Aim of the exercise: For the string "domain", state the number of lines in the data that contain it, and nothing else.

[Records drawn from a dataset]
□ □ □ □ □ □ □

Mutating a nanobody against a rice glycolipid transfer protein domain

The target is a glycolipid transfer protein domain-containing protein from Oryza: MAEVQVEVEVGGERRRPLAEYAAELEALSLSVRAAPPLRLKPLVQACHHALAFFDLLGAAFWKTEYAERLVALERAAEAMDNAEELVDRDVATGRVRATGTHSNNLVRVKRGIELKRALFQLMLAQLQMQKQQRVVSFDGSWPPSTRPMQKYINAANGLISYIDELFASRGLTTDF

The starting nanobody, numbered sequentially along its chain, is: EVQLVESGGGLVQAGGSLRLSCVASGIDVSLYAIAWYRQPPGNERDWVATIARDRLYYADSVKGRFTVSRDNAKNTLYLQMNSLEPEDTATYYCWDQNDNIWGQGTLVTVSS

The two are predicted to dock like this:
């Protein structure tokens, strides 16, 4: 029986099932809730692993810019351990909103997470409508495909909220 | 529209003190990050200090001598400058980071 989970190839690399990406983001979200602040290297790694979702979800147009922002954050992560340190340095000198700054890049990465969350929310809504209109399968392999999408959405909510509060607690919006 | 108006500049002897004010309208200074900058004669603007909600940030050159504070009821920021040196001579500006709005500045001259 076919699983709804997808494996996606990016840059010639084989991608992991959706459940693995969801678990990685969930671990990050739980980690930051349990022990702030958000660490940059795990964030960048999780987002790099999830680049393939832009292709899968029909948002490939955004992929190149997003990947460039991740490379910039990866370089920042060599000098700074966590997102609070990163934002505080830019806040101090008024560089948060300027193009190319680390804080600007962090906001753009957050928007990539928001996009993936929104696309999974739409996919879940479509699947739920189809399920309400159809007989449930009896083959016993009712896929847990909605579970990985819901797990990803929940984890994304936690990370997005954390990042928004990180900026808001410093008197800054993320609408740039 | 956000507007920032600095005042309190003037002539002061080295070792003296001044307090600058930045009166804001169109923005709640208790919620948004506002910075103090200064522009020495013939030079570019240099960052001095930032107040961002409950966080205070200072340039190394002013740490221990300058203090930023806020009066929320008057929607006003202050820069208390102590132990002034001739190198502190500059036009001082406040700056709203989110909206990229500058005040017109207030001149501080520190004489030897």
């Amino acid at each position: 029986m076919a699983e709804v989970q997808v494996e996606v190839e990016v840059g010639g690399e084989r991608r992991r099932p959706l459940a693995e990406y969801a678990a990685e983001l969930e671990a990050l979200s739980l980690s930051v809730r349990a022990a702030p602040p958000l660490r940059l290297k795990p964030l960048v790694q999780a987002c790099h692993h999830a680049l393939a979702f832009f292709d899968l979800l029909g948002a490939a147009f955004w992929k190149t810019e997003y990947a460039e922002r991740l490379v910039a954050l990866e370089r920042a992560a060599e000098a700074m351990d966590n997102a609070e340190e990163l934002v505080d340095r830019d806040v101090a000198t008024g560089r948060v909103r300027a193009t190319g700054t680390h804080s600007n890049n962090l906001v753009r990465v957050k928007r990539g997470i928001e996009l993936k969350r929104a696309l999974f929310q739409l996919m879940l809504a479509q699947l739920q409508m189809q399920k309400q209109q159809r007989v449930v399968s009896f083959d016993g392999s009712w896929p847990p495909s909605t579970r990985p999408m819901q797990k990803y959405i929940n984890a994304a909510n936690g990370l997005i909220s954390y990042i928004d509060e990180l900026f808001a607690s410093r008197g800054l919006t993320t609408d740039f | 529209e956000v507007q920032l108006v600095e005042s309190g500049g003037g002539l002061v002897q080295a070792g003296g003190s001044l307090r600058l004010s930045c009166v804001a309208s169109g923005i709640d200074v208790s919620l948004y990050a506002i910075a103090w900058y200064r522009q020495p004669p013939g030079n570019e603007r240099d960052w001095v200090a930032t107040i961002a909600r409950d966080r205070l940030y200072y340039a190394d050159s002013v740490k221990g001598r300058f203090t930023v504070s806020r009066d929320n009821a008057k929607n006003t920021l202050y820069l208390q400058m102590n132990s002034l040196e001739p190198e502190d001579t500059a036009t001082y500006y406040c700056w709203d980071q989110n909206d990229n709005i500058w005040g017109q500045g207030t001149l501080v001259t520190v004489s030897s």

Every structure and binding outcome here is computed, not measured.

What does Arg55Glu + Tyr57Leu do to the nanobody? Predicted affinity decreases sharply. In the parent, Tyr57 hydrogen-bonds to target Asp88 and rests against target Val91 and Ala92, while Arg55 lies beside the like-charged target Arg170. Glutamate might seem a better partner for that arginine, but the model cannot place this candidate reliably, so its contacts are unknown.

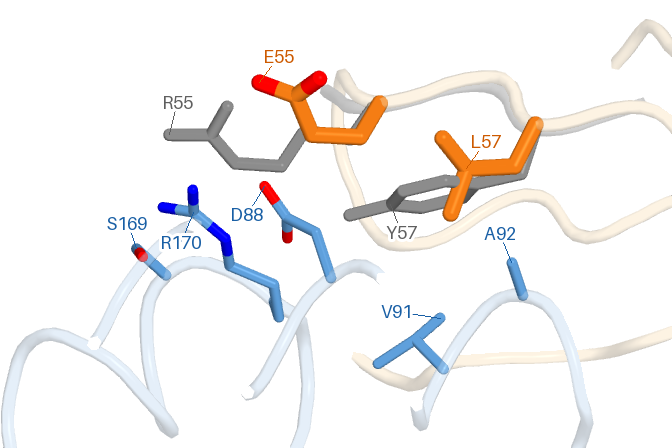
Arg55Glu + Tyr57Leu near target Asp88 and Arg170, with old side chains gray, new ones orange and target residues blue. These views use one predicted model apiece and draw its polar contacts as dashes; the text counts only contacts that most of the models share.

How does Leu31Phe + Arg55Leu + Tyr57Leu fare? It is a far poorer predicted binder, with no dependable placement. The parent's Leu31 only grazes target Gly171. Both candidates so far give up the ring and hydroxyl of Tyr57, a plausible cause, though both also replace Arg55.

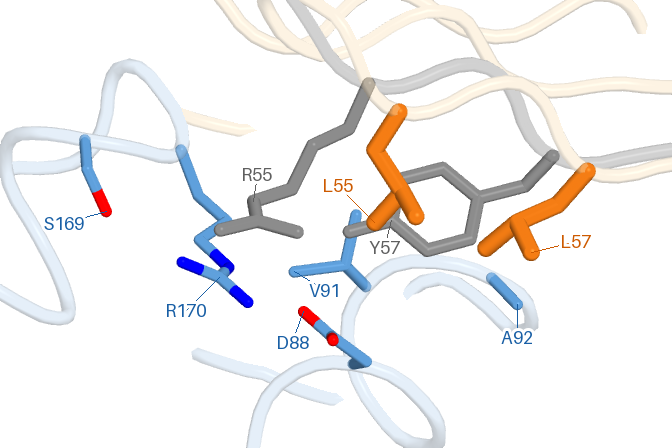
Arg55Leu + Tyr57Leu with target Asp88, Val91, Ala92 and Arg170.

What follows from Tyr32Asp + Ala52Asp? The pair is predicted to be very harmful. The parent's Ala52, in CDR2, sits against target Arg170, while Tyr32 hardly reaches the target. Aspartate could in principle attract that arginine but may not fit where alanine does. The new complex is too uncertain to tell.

□ □ □ □ □ □ □

Finished task: 2